A special offering for missions was being taken up. As the plate came to one pew, the man at the end whispered to the steward, "Not me. I don't believe in missions!" To which the steward replied, "Then you'd better take something out. It's for the heathen!"

Being a Christian means being involved in mission. According to the gifts and calling of the Lord, we are all involved.

And a Promise...

The disciples had been deserters. But Jesus, about to commit the mission to them, was not about to desert them! Yes, his physical presence would be removed, but he would always be with them through the Holy Spirit.

"Go, then, to all peoples everywhere and make them my disciples: baptise them in the name of the Father, the Son and the Holy Spirit, and teach them to obey everything I have commanded you. And I will be with you always to the end of the age."

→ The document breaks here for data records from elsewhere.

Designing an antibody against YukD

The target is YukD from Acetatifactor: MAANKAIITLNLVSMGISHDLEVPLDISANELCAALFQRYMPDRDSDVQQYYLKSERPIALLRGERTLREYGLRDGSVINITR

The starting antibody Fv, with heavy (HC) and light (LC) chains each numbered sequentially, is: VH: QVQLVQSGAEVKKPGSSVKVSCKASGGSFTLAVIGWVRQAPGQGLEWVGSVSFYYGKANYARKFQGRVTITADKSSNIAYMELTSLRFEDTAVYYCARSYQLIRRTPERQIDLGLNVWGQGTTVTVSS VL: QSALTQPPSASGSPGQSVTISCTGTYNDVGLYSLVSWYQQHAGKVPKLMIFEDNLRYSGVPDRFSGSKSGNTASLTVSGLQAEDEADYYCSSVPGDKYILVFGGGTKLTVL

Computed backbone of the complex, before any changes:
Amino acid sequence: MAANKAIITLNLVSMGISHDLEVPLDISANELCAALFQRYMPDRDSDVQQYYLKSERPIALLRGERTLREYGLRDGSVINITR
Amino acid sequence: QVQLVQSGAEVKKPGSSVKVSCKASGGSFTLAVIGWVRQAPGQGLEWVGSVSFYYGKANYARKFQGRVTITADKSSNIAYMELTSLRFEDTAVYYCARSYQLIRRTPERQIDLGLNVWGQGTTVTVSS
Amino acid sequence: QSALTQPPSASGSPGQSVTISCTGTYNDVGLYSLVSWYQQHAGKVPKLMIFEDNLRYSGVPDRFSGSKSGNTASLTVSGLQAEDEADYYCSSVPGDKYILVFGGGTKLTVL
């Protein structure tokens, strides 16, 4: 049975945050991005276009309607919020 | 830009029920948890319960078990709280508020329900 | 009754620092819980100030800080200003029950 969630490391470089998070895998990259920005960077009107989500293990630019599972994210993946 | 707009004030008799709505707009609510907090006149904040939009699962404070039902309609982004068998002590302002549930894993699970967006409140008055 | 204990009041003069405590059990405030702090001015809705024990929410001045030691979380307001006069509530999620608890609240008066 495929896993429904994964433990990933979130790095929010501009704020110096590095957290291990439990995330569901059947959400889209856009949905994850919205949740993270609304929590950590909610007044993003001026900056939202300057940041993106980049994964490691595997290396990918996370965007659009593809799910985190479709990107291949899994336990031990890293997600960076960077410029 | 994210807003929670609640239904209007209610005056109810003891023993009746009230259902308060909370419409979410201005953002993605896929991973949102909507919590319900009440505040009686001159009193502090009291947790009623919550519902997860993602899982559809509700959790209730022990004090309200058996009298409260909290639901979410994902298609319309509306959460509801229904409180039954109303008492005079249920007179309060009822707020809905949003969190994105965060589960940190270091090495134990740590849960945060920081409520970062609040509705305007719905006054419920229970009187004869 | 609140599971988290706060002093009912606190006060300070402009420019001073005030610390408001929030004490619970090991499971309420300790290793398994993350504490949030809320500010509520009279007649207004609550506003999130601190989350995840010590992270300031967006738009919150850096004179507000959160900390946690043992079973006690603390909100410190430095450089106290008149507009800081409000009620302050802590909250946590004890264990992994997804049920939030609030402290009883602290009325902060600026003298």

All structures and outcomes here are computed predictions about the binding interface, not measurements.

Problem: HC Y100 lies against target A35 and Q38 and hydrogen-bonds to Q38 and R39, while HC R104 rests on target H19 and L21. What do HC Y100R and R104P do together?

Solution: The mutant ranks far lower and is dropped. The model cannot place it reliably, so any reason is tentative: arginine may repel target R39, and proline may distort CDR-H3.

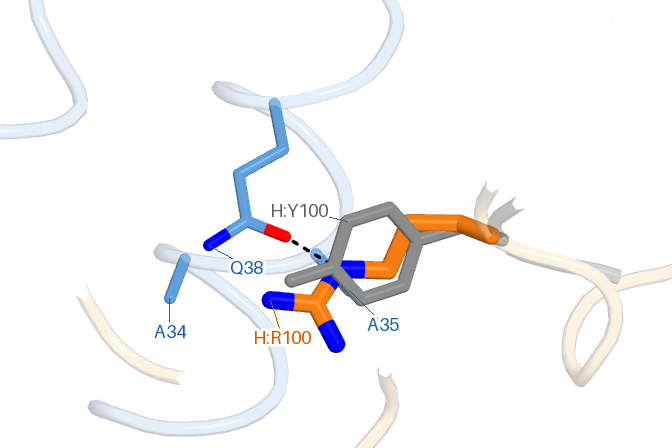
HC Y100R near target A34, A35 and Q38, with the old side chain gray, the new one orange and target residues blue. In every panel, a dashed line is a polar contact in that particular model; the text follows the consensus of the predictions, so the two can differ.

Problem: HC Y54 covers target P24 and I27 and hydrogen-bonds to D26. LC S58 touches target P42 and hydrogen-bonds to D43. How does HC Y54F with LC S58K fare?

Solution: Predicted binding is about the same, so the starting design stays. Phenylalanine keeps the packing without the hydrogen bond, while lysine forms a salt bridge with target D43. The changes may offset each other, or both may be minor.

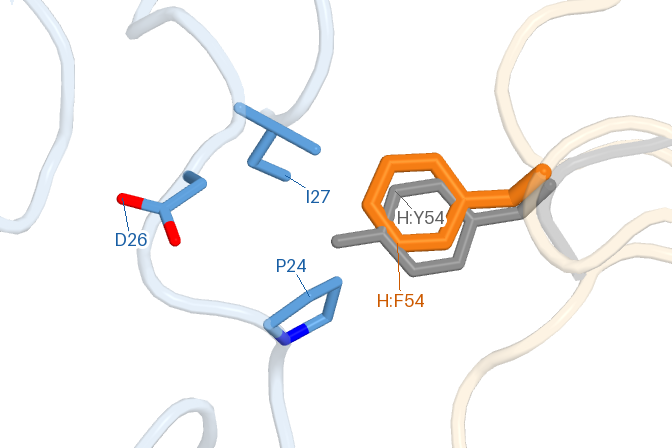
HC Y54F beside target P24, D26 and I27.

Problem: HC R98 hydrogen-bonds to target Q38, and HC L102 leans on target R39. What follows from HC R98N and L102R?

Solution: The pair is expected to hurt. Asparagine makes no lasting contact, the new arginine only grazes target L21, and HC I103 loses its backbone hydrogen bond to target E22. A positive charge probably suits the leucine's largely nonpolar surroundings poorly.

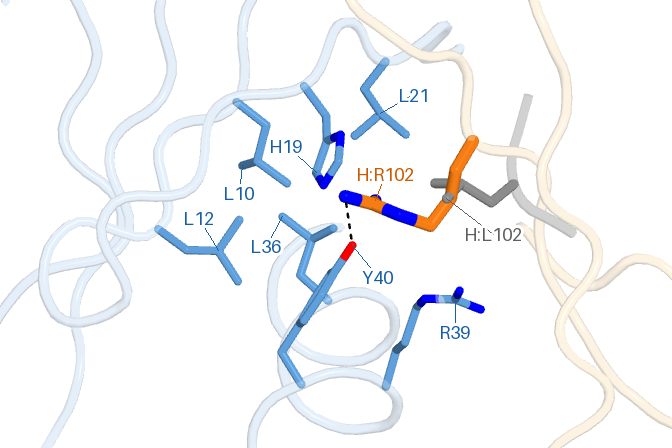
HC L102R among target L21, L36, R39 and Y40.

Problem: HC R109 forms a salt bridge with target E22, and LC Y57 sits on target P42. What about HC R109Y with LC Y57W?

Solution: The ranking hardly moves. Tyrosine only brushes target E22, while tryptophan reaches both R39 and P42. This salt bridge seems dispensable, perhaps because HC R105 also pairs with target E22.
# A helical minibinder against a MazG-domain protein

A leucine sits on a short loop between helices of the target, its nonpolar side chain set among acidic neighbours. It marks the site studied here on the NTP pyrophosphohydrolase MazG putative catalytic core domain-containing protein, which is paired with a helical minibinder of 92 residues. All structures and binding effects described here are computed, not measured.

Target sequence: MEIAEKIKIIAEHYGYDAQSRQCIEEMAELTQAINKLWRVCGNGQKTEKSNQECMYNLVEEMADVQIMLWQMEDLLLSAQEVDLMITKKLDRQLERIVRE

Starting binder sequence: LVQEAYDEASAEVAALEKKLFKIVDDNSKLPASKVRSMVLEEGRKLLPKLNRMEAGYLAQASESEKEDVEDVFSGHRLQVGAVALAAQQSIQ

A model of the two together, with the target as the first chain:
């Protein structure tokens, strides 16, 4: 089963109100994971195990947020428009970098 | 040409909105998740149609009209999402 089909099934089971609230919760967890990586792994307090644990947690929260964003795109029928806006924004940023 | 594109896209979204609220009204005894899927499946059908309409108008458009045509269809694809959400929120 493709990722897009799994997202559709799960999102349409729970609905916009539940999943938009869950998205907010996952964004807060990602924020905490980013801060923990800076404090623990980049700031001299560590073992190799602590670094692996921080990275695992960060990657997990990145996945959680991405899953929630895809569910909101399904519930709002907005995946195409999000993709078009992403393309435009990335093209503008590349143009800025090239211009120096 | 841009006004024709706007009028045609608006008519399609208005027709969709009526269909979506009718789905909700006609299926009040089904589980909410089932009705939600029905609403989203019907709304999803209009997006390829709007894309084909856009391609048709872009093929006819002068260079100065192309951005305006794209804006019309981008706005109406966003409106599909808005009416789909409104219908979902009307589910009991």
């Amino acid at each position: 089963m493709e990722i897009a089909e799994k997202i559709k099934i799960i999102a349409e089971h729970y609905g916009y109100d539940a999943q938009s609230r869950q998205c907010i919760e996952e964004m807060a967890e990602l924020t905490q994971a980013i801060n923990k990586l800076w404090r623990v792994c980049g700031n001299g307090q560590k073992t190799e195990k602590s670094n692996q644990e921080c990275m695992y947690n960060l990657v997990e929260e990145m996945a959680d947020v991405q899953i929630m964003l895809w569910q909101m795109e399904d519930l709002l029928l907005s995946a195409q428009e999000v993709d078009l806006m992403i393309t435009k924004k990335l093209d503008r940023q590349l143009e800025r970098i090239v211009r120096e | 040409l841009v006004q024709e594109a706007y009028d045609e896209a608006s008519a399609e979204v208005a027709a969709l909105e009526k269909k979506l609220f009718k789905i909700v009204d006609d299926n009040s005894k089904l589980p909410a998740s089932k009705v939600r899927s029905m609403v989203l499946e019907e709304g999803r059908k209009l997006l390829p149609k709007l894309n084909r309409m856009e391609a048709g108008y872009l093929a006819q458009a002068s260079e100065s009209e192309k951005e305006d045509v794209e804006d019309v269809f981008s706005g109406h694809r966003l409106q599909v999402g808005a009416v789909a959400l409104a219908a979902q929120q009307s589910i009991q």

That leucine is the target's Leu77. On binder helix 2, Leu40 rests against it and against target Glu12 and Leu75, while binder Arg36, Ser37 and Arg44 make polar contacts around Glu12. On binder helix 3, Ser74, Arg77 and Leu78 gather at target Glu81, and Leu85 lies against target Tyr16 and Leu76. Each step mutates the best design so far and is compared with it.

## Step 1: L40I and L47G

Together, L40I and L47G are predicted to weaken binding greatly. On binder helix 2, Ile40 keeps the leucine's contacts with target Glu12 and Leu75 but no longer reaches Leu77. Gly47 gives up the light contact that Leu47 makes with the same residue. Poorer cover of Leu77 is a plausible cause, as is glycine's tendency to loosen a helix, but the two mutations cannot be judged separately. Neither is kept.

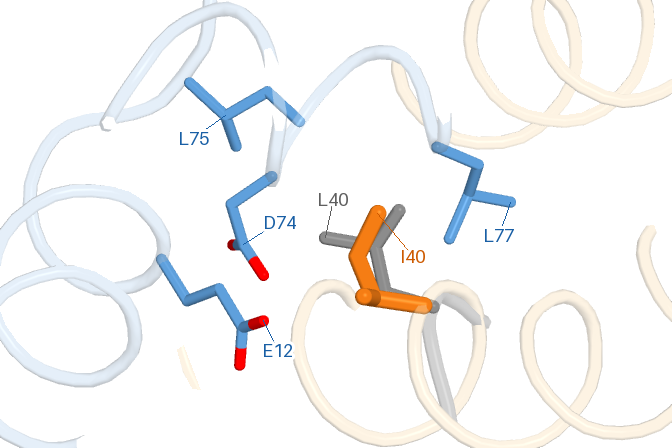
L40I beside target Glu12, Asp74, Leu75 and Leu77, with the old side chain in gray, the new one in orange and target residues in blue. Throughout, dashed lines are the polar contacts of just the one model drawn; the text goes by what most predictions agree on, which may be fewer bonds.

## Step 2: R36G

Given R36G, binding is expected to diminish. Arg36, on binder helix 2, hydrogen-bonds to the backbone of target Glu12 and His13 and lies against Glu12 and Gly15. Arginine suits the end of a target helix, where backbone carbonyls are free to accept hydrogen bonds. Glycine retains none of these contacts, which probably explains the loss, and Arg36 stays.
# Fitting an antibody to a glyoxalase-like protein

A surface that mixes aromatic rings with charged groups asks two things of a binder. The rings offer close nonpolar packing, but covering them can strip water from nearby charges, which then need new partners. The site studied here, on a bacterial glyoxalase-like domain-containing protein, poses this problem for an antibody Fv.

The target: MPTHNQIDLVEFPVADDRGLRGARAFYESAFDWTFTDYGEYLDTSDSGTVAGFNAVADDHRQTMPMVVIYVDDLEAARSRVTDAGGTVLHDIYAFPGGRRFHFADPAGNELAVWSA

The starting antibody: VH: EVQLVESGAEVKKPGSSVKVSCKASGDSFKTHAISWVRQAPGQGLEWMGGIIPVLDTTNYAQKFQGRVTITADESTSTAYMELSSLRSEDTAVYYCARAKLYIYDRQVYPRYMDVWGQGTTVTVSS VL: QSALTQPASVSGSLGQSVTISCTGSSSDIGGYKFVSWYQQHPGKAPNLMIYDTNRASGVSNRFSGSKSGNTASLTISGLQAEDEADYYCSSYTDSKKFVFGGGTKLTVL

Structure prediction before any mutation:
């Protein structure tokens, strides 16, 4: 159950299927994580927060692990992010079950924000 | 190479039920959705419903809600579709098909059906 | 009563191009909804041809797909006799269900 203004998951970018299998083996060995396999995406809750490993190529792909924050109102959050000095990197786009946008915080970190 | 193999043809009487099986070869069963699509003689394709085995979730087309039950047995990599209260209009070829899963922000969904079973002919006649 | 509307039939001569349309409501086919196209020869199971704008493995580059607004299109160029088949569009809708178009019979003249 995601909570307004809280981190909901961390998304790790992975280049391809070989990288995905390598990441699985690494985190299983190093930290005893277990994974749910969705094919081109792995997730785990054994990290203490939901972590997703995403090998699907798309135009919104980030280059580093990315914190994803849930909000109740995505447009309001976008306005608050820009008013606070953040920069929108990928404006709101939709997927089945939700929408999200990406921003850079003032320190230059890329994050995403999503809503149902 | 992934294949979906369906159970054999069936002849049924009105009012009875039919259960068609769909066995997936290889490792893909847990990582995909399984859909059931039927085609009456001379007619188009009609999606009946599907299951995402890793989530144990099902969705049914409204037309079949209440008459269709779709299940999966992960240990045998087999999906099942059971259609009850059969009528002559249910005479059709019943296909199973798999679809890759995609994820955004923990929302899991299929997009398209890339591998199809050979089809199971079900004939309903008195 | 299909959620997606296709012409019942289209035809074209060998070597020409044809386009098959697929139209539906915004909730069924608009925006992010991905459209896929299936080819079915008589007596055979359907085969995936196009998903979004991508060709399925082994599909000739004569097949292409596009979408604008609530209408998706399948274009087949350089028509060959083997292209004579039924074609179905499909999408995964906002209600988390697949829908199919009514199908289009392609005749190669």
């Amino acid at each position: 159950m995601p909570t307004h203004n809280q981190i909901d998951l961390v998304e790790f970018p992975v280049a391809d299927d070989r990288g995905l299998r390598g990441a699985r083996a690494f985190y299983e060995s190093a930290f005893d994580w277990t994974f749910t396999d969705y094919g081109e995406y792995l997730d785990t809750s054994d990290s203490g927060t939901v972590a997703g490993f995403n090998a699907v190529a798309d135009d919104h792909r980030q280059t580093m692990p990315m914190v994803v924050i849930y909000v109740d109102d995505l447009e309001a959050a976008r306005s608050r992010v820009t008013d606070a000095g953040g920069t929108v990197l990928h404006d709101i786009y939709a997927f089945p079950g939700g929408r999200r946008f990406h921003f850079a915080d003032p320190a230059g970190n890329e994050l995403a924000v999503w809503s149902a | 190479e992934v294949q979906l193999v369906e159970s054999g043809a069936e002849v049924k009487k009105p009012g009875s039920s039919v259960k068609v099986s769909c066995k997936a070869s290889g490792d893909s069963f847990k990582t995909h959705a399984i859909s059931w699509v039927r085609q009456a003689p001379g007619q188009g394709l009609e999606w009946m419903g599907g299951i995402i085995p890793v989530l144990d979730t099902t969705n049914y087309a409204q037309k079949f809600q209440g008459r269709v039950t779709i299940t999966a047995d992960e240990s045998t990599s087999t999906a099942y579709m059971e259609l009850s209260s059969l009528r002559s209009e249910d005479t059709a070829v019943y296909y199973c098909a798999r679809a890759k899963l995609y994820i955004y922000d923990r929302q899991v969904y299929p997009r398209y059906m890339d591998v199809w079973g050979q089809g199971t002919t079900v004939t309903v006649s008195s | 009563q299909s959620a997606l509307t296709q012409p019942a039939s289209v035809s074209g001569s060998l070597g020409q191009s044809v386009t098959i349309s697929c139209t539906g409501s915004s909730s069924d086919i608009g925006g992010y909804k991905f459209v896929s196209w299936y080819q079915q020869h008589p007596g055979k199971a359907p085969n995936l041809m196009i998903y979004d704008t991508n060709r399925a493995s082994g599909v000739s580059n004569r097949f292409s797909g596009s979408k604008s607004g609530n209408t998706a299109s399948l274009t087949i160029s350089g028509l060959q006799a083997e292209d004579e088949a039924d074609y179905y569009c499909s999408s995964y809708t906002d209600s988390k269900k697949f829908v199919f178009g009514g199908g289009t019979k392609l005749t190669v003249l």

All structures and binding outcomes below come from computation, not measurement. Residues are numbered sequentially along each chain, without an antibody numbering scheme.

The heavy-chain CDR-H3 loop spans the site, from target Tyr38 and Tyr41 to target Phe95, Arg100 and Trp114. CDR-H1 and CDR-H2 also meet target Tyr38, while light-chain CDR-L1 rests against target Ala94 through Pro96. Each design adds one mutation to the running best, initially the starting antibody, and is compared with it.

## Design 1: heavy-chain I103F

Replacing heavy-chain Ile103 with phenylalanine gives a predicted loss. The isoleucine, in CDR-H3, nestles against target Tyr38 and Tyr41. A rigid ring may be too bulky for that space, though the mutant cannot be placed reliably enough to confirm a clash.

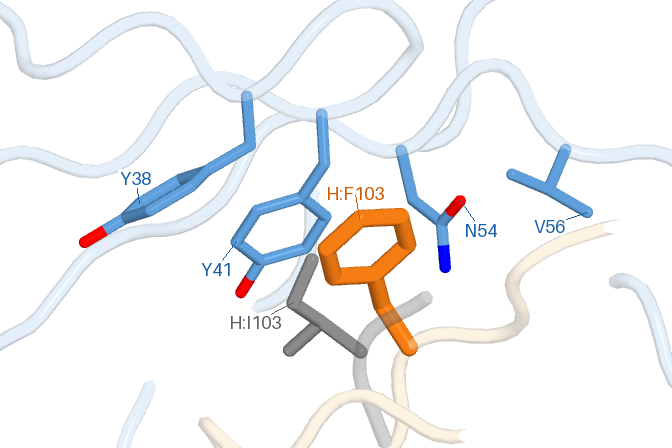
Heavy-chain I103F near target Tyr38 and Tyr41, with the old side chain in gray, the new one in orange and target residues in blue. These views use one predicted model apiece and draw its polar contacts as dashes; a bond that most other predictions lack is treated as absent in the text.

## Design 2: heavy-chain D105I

That was the plan. It is still the plan. And the promise still stands.

Tonight we have met to induct Hedley Fihaki as Minister of the Word in the Bowen Uniting Church, and to welcome Hedley, 'Amelia and Gordon into our midst. You have called Hedley because the Lord has called you. The Lord has committed to this congregation the task of going and making disciples in the Bowen district - a task which you share with other churches.

You haven't called Hedley to do this work for you, but to do it with you - to work alongside you in the gospel task. You have recognised Hedley's gifts - they will complement and strengthen your gifts.

I challenge you in the name of Christ - commit yourself afresh to Jesus as your Saviour and Lord! Hear and obey his call to use the gifts he has given to each of you - moving forward and outward together with the gospel of his grace.

And don't forget - the Lord is with you always to the end of the age! God bless you all!


© Peter J. Blackburn, Bowen Uniting Church, Induction of Hedley Fihaki, 31 January 2001
Except where otherwise noted, Scripture quotations are from the Good News Bible, © American Bible Society, 1992.